The entries below contain a line with "Close-up of VH G103->D, the" and a line with "VH R31 in CDR-H1". Quote exactly those two lines and all lines between them.
▶
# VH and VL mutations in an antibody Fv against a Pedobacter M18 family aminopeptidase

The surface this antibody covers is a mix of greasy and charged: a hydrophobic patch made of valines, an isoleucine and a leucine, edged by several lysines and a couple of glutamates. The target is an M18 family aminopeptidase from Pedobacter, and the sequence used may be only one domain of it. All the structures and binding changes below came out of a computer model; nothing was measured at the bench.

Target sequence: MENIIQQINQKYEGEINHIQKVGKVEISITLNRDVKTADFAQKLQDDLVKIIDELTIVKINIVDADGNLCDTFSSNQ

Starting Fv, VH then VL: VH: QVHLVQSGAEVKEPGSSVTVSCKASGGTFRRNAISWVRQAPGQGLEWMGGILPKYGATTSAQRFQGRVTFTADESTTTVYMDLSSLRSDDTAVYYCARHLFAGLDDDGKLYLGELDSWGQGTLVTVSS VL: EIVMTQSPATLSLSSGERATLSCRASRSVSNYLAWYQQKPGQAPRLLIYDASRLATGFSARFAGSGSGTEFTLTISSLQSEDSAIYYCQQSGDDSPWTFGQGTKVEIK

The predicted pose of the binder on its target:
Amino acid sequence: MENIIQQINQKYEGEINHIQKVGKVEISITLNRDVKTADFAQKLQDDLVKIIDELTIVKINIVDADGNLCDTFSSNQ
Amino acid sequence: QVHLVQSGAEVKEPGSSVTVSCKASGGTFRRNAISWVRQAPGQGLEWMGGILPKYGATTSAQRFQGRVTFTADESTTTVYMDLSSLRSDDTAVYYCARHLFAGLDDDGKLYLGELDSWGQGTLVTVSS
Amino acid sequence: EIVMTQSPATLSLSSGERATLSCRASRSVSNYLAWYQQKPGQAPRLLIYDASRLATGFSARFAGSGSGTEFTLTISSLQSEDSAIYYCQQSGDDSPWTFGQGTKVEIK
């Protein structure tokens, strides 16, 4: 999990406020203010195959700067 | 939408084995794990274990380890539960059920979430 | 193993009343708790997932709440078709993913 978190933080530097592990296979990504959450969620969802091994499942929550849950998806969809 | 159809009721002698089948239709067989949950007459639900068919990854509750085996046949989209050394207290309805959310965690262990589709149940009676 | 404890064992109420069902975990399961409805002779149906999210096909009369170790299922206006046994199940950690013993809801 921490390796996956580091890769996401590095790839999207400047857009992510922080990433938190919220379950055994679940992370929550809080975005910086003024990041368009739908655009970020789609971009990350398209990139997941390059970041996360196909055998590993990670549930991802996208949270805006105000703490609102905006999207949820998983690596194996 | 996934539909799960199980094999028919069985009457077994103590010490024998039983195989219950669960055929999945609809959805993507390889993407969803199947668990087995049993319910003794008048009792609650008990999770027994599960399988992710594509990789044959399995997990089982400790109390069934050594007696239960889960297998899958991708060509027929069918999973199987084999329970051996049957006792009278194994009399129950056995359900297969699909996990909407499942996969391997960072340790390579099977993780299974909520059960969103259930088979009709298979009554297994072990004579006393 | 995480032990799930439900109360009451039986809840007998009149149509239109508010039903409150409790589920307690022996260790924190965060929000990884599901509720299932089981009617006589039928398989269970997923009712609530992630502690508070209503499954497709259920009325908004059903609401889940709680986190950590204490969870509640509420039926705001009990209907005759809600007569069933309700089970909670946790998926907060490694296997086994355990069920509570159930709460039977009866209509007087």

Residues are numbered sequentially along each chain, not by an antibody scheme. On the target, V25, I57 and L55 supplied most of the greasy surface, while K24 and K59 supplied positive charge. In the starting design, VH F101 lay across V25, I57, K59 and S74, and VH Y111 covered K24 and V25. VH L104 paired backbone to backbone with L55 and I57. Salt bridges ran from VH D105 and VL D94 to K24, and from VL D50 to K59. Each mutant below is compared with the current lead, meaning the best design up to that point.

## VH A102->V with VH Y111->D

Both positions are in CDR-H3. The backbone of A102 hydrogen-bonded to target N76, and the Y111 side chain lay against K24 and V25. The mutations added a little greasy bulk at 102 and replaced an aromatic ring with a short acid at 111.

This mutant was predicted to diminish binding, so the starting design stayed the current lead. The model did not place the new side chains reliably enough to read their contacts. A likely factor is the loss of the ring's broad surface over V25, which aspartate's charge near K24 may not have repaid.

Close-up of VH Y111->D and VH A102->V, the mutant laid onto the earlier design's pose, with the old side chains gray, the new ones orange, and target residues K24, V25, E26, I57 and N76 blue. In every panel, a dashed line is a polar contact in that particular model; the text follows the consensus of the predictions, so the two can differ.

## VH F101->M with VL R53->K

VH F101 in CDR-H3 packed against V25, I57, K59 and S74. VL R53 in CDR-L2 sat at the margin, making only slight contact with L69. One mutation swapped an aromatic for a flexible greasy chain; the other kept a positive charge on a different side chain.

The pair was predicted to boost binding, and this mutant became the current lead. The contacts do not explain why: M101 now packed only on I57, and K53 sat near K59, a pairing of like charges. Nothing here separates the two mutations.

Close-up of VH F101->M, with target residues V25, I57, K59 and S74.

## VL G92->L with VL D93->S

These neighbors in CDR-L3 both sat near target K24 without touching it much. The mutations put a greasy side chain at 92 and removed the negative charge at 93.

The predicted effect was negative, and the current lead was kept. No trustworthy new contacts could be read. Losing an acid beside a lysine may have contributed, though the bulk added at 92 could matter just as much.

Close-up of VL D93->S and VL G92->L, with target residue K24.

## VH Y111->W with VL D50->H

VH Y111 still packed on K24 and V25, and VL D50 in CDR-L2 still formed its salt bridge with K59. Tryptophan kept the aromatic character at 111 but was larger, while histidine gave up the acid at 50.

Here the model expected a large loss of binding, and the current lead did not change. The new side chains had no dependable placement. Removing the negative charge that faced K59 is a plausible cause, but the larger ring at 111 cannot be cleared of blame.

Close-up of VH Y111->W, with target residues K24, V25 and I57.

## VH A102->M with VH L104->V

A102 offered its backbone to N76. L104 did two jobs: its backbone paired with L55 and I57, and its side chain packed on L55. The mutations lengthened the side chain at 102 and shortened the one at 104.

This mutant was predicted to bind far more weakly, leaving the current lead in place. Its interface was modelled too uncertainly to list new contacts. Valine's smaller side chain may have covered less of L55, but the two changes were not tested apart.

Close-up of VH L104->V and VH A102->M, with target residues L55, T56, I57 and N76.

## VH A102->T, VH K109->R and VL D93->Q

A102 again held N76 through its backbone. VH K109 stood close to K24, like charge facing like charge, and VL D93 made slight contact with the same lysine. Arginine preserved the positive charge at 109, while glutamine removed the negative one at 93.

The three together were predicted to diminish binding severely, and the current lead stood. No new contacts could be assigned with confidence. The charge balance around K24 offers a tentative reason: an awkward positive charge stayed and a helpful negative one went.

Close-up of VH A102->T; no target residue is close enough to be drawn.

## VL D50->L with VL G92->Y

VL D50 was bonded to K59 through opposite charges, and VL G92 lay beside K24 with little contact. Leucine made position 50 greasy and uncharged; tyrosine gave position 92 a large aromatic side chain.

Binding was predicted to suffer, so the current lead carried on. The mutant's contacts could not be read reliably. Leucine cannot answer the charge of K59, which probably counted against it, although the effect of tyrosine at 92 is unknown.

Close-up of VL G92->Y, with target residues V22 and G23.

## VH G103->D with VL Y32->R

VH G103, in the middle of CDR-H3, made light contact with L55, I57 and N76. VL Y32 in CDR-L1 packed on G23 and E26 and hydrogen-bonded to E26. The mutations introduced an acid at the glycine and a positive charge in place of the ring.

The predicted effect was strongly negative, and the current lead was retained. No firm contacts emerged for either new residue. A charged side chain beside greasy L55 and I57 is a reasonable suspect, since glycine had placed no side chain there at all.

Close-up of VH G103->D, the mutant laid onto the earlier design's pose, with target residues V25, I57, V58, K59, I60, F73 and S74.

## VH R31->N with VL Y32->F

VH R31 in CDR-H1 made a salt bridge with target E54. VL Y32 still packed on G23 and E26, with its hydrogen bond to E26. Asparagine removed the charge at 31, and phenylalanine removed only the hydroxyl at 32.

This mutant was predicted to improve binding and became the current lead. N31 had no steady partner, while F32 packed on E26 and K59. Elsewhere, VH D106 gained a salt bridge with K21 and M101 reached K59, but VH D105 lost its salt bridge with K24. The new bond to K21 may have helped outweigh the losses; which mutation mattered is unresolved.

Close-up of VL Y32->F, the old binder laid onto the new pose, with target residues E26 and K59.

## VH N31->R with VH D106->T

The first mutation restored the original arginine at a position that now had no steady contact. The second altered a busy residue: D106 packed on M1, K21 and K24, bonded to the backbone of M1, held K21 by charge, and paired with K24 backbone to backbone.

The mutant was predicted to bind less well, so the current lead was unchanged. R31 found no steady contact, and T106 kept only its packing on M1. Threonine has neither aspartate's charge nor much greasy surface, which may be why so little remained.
◀
### WRITTEN RESPONSE
Close-up of VH G103->D, the mutant laid onto the earlier design's pose, with target residues V25, I57, V58, K59, I60, F73 and S74.

## VH R31->N with VL Y32->F

VH R31 in CDR-H1 made a salt bridge with target E54. VL Y32 still packed on G23 and E26, with its hydrogen bond to E26. Asparagine removed the charge at 31, and phenylalanine removed only the hydroxyl at 32.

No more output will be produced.